WWE partnering with Non-NBCU networks
Currently, WWE only has one show not on a NBCU network, which is Main Event on ION Television, although NBCU has previously held a stake in the company. However, there was a long period of time which WWE was not on any NBCU network. Starting on September 25, 2000, RAW left USA to go to TNN (which is now known as Spike). Sunday Night Heat left USA as well to go to MTV on October 1 of the same year. Heat would later move to Spike in 2003 and become RAW-branded. WWE would also create a SmackDown-branded weekend show, Velocity, which debuted in 2002 and came on Saturday nights on Spike. In addition to Velocity, WWE debuted “Confidential,” which showed an inside look to the superstars and divas’ lives. The show was hosted by “Mean” Gene Okerlund and aired after Velocity on Saturdays. Then lastly, we move to WWE Superstars, which debuted on WGN America on April 16, 2009. After two years of lower-than-expected ratings, WGN did not renew it’s contract and much like NXT, could not find a TV home. Both are syndicated via Hulu Plus.
The Future Lies Ahead
With WWE actively looking to launch the WWE Network some time this or next year, this time frame proves extremely critical for the success of the network.

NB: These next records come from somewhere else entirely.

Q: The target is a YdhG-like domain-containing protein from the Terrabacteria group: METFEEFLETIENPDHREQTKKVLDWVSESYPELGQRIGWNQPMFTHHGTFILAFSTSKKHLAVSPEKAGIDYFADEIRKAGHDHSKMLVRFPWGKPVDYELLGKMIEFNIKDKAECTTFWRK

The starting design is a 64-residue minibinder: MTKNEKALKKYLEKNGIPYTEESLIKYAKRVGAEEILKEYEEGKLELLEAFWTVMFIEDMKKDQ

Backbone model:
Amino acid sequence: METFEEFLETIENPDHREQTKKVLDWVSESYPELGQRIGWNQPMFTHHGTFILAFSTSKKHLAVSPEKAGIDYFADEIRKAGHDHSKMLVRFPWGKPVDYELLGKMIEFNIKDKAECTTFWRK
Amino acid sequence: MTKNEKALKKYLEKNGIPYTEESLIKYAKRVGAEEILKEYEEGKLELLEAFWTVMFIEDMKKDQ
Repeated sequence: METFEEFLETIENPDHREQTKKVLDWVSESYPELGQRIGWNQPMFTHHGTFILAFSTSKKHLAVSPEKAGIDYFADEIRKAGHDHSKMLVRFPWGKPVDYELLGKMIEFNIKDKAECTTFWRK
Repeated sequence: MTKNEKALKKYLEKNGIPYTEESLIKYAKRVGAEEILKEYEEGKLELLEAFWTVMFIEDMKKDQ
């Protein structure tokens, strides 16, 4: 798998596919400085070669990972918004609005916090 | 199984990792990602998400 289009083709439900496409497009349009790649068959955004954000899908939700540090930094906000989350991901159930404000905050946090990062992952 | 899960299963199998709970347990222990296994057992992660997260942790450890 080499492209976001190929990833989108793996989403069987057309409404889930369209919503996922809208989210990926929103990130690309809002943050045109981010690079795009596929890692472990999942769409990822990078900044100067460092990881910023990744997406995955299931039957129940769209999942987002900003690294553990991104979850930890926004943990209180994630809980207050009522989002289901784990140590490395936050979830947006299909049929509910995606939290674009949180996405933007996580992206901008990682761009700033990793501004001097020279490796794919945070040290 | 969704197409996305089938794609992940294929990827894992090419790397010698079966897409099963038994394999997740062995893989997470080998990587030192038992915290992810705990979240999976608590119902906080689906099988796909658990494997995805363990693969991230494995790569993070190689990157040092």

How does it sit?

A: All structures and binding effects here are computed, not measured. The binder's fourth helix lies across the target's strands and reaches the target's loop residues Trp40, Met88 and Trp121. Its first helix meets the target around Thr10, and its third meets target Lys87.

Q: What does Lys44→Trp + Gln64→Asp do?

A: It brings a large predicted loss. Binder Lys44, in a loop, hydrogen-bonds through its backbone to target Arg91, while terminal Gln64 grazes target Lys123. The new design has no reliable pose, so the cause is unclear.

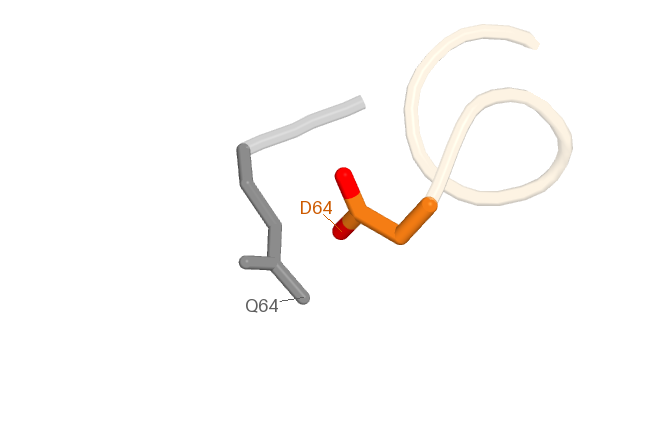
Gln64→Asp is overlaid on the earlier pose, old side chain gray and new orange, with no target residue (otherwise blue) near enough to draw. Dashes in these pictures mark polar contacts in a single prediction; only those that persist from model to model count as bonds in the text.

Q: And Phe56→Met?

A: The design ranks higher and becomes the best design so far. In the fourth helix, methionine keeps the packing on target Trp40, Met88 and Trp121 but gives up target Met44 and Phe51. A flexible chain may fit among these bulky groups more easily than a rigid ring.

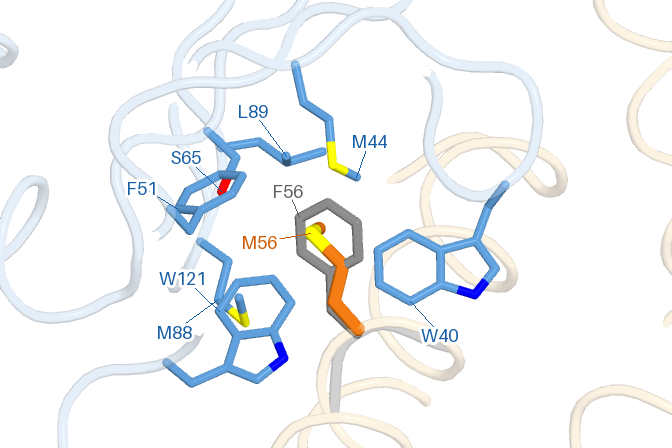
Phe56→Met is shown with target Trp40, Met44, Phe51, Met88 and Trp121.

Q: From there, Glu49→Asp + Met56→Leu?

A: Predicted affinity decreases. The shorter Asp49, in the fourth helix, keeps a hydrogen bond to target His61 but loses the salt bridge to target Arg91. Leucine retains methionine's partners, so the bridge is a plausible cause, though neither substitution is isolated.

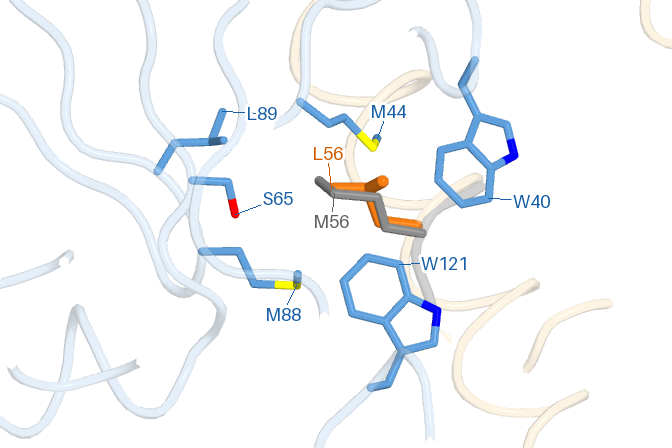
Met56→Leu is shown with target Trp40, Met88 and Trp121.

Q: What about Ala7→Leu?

The first issue that they will face will be to find programming BESIDES pure wrestling to keep viewers tuned in. There are already two shows “in the works”: WWE Legends House and a yet to be named Divas show. In addition to that, I think a great move on WWE’s part would be to bring back WWE Confidential. I know “Mean” Gene would probably not be able to host, but I think that would be a role perfect for Michael Cole. That was a brilliant show on Spike in a horrible timeslot (11:00pm ET on a Saturday Night). Also (going without saying) NXT and Superstars would be on the network. But if WWE can figure out how to keep fans tuned in all seven days a week and keep ratings decent for the first few months while carriage continues to rise, it would be absolutely a perfect storm. Another route to go would be to see about acquiring a current network. NBCU had G4 as a promising prospect, but that will now be taken over by Esquire Magazine and will be named after the magazine.
Long story short, when you are watching WWE programming and reading info (such as ratings) on WNW, realize that in the next two years, that will have a bigger impact than you know.